所長も「食感がしっかりしていて、キレがある。福井の水ようかんではないみたいだね」と驚きの表情を見せていました。
『丸岡家』(福井市)の水ようかん
昭和11年に創業。現在は洋菓子職人の二代目と、和菓子職人の三代目が、無添加で新鮮な国産素材のみを使ったお菓子を作っています。
琥珀色に輝く水ようかんは、久保田製菓同様、沖縄・波照間産の黒糖を使用。風味豊かで、口中で主張し続けています。今回屈指のしっかりした口当たりで、水気が少なくどっしりとしています。
所長も「ひと切れで十分な食べ応えだね! 時間をかけてゆっくり食べたい」とコメント。

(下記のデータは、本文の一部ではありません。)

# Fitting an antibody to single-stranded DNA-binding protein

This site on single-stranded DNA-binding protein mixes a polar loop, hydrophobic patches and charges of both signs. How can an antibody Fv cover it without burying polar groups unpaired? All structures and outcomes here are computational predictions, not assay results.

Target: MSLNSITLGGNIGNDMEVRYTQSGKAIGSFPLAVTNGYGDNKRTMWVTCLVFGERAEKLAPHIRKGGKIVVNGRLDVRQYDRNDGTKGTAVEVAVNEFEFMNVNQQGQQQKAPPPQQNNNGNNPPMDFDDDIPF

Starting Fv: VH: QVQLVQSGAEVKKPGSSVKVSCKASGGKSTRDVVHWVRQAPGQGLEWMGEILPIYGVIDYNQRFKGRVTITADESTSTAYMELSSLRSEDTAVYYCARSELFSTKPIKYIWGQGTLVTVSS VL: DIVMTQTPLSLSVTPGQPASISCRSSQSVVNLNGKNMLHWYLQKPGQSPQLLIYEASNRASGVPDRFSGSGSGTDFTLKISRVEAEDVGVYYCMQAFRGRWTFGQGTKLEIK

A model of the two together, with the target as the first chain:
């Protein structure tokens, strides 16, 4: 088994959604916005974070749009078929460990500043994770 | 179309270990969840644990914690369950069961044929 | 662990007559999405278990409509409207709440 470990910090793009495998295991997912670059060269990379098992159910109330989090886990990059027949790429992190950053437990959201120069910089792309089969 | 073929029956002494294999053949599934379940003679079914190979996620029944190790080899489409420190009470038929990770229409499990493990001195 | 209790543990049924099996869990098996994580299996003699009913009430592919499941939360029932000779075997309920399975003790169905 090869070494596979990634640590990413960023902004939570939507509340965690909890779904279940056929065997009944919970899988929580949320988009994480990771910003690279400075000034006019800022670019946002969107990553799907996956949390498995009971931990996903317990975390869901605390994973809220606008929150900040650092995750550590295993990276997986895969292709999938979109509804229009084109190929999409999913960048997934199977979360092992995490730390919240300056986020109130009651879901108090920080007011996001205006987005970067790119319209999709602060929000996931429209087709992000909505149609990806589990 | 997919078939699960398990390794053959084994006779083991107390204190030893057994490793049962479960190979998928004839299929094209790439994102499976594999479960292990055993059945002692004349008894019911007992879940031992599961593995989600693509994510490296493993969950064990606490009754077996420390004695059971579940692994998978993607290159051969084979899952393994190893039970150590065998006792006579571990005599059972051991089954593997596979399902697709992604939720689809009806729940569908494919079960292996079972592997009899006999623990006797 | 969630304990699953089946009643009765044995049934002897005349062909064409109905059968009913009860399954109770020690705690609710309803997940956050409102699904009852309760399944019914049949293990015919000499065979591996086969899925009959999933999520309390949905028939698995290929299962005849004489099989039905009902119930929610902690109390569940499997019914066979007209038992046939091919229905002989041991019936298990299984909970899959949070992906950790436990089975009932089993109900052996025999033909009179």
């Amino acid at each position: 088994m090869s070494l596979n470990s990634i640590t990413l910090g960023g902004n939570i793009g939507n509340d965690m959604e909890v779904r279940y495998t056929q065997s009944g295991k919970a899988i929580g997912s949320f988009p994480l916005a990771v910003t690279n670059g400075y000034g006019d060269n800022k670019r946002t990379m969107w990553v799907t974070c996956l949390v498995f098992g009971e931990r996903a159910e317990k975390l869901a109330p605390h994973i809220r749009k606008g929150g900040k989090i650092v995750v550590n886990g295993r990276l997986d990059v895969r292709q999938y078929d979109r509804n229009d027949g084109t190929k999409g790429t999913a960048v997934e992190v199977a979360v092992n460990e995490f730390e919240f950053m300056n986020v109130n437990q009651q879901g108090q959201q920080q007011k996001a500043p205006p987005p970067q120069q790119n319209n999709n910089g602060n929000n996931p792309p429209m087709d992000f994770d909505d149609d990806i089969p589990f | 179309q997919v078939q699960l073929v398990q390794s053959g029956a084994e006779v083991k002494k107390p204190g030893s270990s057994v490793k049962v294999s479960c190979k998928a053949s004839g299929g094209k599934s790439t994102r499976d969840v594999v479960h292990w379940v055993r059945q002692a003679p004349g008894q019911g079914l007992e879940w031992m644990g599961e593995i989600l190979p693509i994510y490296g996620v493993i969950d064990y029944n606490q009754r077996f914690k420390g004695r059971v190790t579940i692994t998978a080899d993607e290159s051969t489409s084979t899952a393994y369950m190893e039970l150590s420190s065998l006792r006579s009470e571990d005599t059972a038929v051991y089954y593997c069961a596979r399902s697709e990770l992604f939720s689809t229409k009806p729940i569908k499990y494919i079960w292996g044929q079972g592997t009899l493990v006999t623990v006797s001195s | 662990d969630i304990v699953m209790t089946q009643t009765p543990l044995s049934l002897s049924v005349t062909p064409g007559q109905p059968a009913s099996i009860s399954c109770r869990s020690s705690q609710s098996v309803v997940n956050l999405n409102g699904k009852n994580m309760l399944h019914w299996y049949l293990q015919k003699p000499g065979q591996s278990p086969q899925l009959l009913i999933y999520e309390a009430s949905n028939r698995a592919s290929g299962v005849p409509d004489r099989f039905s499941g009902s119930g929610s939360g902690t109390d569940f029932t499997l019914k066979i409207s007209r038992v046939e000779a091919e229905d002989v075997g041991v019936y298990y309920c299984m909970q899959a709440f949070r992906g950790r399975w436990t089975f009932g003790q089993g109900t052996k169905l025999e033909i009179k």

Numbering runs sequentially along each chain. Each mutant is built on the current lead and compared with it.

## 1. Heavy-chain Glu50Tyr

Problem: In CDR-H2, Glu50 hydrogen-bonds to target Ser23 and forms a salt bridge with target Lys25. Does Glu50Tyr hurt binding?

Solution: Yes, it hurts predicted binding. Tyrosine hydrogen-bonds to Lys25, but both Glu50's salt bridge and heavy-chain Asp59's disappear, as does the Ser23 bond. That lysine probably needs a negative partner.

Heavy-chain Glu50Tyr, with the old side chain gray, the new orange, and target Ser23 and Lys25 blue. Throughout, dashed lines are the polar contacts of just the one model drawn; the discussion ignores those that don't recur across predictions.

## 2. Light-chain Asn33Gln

これにて実食完了。6軒だけでもこれだけ違いがあるとは、想像以上でした。しかも、この他に小豆が強めの丁稚ようかんもあるというから奥が深いです。
とはいえ、それぞれ美味しくて大満足。私的ベストは、やはり『えがわ』。みずみずしさとほんのり香る黒糖が、これぞ、福井の水ようかん!! と思った次第。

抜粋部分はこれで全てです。